Background: Muscle weakness is followed by insulin resistance which is associated with metabolic disorders leading to metabolic syndrome (MetS). Therefore, muscle strength decline may be associated with MetS. The aim of this study was to investigate the relationships between muscle strength and MetS and its separate components.
Methods: A cross-sectional study was performed in 17,703 participants aged 40 years and older living in Tianjin, China. Handgrip strength was measured using a handheld digital dynamometer. MetS was defined in accordance with the criteria of the American Heart Association scientific statements of 2009. Multiple logistic regression analyses were used to assess the association between handgrip strength and MetS and its separate components.
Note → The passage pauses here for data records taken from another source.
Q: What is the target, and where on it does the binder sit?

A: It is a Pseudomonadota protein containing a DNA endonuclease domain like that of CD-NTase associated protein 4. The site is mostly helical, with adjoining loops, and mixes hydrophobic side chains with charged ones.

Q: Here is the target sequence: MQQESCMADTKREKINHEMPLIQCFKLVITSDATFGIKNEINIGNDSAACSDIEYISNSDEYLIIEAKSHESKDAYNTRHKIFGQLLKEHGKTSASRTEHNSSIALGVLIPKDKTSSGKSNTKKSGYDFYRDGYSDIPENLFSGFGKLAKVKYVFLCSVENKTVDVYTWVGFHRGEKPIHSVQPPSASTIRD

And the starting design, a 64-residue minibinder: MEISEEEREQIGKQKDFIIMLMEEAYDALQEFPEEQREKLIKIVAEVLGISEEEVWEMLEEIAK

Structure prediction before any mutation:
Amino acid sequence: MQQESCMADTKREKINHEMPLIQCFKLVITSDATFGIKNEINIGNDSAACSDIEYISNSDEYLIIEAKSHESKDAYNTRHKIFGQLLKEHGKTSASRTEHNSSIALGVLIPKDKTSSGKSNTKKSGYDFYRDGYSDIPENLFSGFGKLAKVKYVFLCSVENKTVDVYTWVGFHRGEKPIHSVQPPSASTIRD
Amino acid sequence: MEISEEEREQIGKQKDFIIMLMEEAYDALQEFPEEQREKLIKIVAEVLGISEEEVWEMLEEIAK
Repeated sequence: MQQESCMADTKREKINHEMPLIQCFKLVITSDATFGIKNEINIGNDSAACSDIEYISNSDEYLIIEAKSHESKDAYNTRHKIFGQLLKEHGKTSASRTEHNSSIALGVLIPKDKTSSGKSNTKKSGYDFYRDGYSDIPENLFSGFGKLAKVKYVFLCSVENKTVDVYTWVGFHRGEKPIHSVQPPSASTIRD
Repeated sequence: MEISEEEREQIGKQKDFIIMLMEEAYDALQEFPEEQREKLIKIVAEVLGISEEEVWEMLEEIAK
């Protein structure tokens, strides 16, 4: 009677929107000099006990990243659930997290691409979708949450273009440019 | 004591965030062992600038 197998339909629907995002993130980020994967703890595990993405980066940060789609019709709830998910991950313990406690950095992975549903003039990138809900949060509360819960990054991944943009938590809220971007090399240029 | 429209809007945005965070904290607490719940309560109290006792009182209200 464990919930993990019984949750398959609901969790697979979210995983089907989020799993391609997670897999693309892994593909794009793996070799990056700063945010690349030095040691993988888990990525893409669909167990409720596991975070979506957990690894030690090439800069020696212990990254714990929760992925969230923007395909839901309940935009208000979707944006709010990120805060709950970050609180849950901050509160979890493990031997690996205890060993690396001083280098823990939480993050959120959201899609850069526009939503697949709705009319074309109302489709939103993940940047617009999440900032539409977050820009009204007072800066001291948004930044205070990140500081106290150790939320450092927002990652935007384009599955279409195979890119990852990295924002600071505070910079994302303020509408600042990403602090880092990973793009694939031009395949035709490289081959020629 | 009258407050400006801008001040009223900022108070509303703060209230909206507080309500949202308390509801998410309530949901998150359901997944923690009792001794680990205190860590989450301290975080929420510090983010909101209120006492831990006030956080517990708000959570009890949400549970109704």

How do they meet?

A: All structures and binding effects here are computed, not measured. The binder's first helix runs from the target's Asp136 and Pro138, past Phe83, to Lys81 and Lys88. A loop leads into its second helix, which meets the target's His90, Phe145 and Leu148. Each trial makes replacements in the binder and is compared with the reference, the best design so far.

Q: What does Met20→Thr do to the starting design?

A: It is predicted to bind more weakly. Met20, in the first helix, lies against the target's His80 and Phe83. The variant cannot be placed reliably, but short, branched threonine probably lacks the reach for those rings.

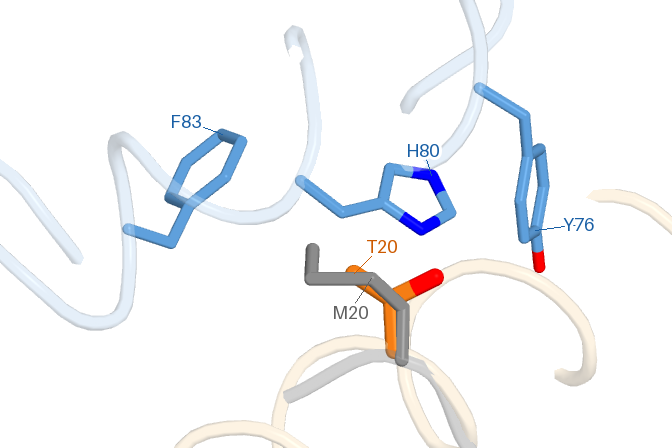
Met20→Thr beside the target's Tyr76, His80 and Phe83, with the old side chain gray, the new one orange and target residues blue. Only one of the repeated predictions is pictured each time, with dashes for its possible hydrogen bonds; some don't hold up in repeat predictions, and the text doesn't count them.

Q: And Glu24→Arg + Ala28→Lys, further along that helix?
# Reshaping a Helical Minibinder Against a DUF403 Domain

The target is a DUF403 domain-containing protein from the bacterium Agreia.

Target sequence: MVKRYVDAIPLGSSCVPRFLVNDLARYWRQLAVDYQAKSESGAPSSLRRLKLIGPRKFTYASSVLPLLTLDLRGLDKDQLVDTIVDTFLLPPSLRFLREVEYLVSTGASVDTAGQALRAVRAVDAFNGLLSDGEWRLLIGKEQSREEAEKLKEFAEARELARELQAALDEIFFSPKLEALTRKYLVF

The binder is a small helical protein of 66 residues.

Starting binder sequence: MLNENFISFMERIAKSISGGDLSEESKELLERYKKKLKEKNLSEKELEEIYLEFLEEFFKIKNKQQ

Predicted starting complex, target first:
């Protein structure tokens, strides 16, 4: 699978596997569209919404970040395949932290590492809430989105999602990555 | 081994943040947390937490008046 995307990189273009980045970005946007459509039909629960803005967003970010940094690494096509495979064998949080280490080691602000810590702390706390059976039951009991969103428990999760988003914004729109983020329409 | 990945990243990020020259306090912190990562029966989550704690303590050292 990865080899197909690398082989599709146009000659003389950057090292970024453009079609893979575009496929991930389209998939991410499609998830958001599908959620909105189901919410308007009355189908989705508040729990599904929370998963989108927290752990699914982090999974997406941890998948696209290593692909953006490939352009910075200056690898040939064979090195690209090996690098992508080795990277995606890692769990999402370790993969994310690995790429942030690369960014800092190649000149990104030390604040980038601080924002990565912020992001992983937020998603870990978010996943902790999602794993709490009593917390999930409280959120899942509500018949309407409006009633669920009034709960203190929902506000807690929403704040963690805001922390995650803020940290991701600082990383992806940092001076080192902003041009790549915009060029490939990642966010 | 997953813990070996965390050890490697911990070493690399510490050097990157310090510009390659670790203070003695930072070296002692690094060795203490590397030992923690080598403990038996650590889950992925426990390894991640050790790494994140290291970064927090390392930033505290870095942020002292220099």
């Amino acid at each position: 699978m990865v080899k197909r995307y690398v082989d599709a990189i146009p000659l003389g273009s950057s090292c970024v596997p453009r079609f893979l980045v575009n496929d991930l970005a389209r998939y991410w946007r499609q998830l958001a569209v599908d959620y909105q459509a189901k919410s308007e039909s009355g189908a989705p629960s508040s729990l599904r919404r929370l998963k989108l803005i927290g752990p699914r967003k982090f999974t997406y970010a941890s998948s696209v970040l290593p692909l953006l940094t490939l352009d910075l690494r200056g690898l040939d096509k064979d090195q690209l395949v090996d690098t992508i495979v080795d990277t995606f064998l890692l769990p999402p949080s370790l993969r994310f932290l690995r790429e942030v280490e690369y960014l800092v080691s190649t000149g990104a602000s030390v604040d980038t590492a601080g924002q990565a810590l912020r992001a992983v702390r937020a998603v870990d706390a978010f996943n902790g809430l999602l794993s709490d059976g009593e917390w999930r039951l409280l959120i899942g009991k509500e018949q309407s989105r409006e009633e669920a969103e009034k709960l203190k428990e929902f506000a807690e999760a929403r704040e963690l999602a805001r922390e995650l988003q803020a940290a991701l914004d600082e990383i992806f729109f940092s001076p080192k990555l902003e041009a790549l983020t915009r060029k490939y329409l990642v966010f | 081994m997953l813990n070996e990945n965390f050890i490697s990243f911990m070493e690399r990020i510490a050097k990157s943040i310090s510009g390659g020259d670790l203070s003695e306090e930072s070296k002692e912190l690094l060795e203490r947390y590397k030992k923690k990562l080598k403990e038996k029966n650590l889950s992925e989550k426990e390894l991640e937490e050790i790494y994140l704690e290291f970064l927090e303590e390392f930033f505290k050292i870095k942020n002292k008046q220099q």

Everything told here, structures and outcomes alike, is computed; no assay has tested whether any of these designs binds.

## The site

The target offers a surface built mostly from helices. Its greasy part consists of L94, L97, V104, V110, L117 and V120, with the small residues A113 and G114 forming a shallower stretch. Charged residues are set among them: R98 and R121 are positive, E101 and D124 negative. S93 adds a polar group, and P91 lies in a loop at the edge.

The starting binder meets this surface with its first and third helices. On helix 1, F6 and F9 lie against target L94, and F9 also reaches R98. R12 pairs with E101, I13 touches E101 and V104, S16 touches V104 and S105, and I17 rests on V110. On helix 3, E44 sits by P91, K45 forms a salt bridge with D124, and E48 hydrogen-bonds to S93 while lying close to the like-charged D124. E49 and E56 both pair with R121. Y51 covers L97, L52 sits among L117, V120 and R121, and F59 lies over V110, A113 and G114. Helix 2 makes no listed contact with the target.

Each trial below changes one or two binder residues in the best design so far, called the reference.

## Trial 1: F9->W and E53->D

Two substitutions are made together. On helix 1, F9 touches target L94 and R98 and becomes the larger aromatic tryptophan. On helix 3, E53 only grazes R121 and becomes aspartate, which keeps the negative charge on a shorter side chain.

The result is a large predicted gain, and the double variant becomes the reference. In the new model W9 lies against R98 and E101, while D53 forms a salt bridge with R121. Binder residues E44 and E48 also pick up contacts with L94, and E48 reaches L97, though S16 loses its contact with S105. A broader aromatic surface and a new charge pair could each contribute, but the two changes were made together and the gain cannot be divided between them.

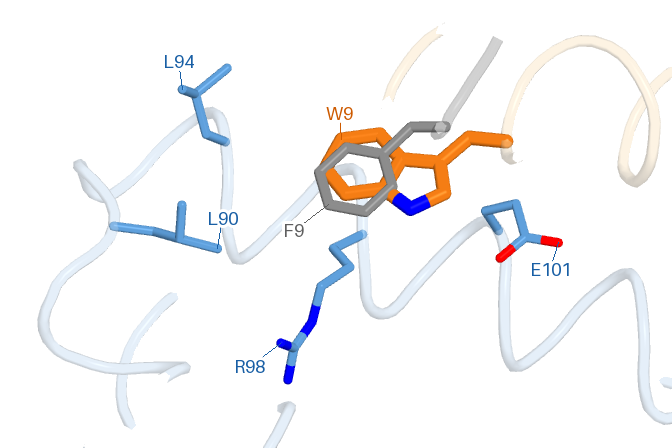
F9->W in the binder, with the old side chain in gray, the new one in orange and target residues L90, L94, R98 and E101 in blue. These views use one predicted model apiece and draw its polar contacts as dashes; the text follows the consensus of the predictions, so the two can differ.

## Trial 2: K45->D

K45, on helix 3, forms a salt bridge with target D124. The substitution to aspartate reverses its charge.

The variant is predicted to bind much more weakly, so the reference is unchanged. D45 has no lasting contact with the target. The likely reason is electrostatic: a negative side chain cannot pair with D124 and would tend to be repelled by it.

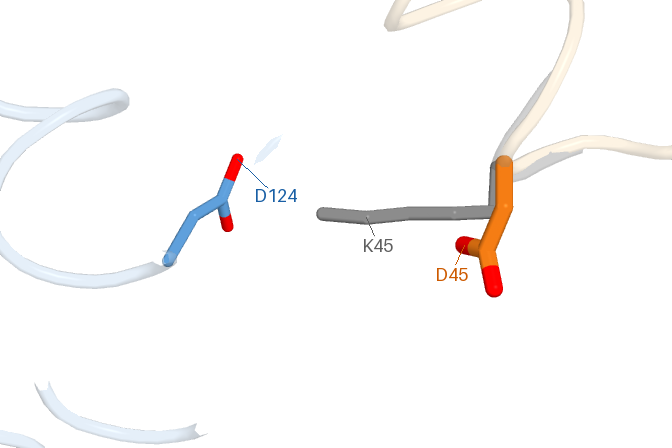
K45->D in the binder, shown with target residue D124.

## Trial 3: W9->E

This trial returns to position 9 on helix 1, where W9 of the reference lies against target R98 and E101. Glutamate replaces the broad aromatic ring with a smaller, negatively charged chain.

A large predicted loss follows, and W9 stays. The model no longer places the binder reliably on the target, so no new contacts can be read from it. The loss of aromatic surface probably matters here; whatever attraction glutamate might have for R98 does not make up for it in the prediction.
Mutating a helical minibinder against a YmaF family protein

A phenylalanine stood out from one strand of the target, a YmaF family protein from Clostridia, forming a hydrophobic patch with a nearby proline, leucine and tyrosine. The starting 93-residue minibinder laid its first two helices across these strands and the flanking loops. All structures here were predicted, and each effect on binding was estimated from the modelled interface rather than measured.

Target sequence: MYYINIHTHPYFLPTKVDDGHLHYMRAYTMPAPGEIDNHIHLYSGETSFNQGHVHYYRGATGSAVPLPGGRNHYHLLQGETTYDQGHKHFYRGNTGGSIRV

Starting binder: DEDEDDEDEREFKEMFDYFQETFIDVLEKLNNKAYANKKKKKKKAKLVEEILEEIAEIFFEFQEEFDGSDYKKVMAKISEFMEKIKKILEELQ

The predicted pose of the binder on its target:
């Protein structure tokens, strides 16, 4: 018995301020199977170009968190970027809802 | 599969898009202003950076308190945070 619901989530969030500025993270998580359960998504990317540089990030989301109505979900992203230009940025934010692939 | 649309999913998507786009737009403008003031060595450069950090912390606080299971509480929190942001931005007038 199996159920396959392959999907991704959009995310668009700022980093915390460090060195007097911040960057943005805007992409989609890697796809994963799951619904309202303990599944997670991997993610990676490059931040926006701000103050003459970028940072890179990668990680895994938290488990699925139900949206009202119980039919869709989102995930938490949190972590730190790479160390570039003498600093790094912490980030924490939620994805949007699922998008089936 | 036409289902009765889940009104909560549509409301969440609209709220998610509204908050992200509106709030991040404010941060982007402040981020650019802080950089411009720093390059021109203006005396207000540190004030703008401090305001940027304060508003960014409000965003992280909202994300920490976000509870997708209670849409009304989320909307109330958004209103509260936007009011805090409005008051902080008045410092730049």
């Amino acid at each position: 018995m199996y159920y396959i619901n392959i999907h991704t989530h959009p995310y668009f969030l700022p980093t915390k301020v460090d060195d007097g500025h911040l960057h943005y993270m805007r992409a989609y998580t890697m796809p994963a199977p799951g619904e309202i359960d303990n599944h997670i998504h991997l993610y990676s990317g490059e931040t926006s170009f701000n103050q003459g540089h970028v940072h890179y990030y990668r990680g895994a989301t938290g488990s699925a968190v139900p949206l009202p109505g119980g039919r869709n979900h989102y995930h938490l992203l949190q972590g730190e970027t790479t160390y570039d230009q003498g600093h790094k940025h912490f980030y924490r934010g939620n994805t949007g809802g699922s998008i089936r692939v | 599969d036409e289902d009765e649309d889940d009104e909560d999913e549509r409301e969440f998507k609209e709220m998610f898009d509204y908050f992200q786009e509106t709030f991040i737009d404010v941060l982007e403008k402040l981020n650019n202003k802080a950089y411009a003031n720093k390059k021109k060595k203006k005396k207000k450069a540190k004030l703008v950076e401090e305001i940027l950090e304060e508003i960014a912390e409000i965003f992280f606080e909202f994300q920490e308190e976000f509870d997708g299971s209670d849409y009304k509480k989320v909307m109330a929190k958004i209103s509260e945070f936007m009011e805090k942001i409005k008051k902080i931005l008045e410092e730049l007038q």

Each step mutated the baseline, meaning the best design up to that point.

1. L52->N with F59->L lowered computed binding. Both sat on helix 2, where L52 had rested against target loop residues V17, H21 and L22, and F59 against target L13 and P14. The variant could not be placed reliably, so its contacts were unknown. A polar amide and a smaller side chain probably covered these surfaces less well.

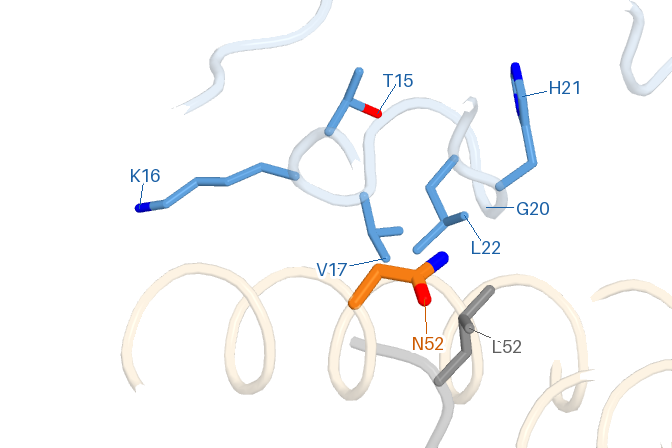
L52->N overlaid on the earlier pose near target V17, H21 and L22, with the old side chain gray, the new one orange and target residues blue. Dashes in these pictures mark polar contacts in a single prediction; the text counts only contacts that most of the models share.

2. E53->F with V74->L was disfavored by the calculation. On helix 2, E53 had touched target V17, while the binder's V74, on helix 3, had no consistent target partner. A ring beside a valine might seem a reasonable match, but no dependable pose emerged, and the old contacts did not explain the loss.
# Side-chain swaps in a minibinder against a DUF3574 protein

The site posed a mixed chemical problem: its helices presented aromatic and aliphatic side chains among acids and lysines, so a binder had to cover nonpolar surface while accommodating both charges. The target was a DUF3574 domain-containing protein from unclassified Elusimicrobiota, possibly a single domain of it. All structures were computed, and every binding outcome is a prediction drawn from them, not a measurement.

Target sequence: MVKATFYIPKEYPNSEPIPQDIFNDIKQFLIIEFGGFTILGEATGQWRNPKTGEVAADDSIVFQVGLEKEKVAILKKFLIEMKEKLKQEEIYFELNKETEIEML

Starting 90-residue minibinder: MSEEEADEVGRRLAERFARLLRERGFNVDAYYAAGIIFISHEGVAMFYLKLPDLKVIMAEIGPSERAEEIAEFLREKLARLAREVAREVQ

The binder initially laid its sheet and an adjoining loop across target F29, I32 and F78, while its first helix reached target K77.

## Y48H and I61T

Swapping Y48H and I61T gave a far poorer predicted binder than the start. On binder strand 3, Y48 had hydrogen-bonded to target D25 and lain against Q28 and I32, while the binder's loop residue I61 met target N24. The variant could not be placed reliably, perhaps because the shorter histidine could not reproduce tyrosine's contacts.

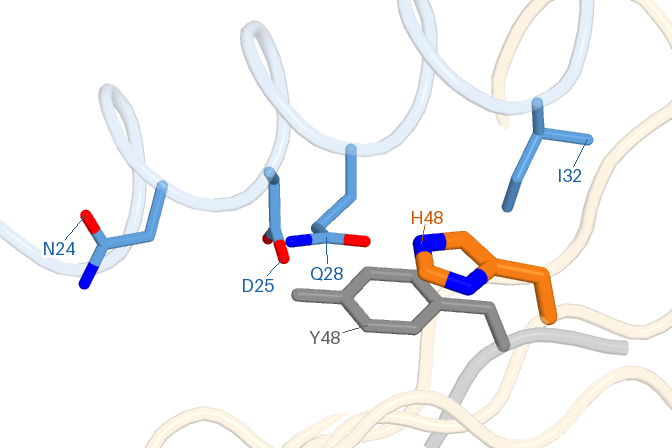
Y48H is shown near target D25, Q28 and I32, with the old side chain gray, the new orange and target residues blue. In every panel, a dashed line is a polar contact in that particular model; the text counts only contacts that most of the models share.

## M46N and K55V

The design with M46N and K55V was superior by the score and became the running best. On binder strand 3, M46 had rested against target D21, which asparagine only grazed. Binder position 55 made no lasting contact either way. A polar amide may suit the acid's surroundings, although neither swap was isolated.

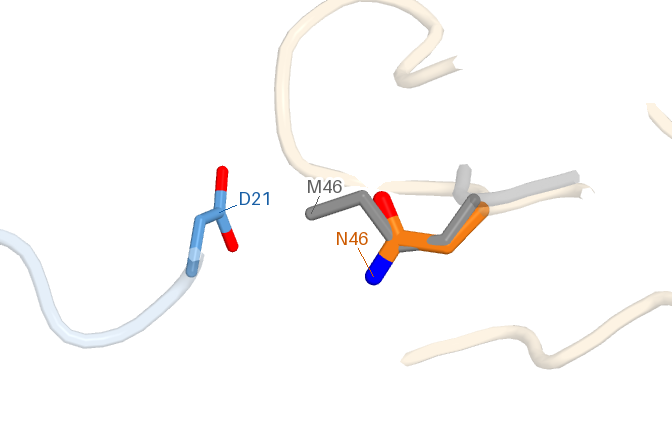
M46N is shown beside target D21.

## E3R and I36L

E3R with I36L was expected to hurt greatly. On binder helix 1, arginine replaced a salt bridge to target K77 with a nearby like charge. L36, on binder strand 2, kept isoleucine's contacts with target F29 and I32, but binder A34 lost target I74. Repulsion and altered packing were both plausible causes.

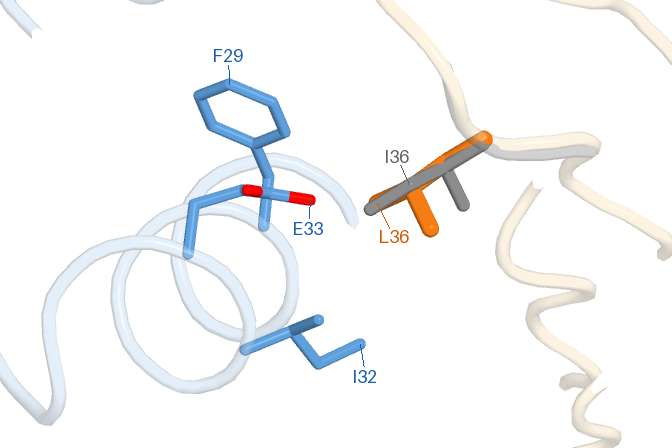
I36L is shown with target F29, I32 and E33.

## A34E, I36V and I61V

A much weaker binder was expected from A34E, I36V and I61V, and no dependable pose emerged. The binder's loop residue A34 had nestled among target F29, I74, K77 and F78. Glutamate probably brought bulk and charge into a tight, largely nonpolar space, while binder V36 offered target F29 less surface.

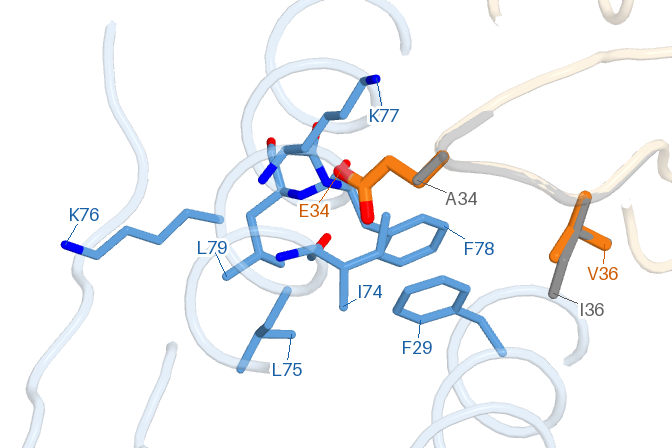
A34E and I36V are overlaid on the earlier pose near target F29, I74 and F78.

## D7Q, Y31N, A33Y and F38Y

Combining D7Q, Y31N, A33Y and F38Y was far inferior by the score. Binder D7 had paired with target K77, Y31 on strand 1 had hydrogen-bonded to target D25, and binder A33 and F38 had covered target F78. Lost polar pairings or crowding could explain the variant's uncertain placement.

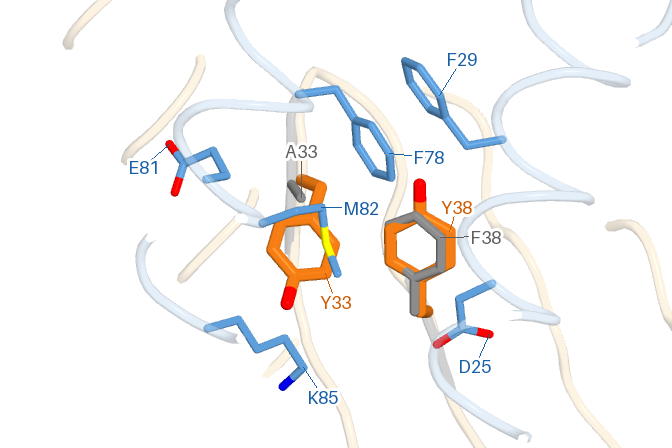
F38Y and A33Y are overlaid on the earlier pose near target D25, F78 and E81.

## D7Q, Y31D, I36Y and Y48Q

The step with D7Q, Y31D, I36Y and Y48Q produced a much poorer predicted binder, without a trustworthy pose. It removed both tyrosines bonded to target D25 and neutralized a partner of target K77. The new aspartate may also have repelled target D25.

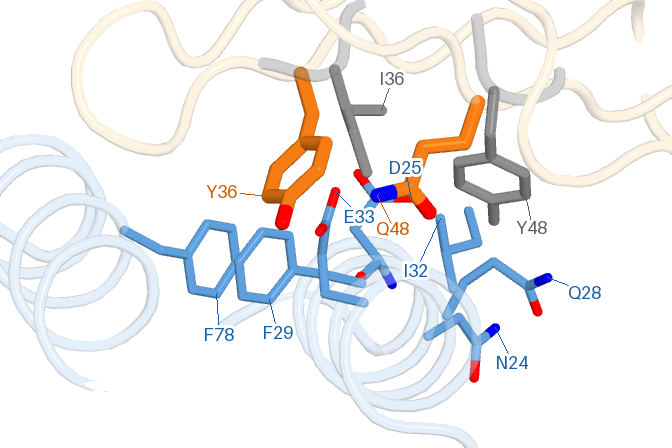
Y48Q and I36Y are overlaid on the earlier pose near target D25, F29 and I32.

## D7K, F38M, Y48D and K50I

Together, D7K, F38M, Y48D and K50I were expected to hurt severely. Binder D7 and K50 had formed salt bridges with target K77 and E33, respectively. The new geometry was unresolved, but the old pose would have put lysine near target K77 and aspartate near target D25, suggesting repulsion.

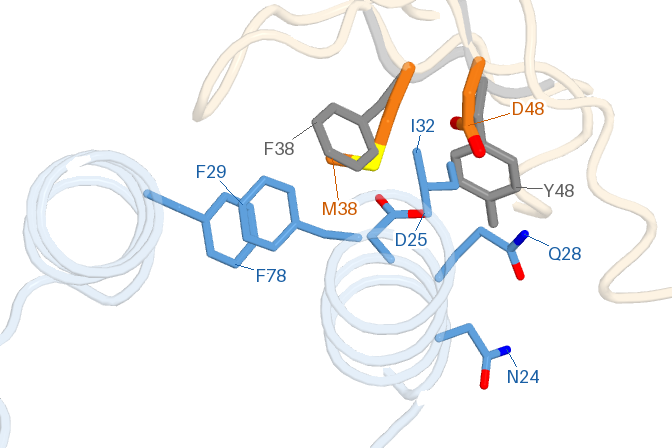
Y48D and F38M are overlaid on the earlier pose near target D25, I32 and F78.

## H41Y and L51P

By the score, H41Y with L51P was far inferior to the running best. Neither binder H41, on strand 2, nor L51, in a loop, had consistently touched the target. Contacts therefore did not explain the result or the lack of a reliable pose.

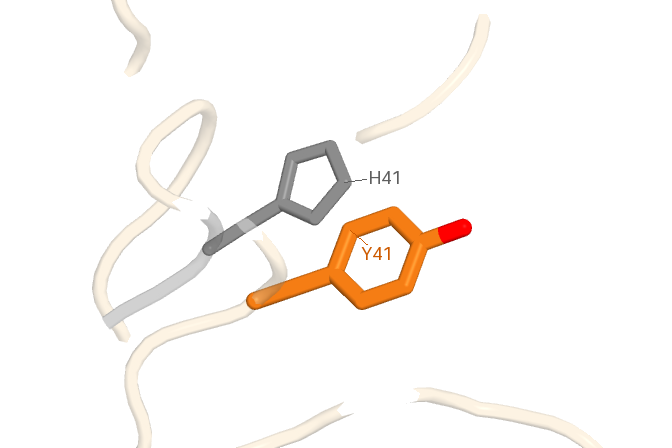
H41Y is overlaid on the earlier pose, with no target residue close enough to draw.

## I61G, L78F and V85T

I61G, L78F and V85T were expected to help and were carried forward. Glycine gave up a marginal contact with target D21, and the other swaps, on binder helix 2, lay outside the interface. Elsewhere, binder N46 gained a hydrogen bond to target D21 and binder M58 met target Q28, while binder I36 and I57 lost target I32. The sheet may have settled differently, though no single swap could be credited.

Results: The overall prevalence of MetS was 33.6%. The prevalence of MetS was significantly higher in men than in women (41.6% vs 22.9%, P < 0.0001). After adjustment for potential confounding factors (including sociodemographic variables, lifestyle factors, total energy intake, and family history of disease), the odds ratios (95% confidence interval) of MetS across decreasing handgrip strength quartiles were: 1.00 (reference), 1.87 (1.66, 2.11), 2.40 (2.13, 2.71), and 3.36 (2.97, 3.80) in men and 1.00 (reference), 1.80 (1.48, 2.21), 2.77 (2.29, 3.36), and 3.89 (3.22, 4.71) in women, respectively (P for all trend <0.0001). Similarly, handgrip strength was also observed to be negatively associated with separate components of MetS both in men and women.
Conclusions: Muscle strength is inversely associated with MetS and its separate components. Further prospective studies are needed to confirm this issue.
Keywords: Inflammation; Insulin resistance; Metabolic syndrome; Muscle strength; Sarcopenia.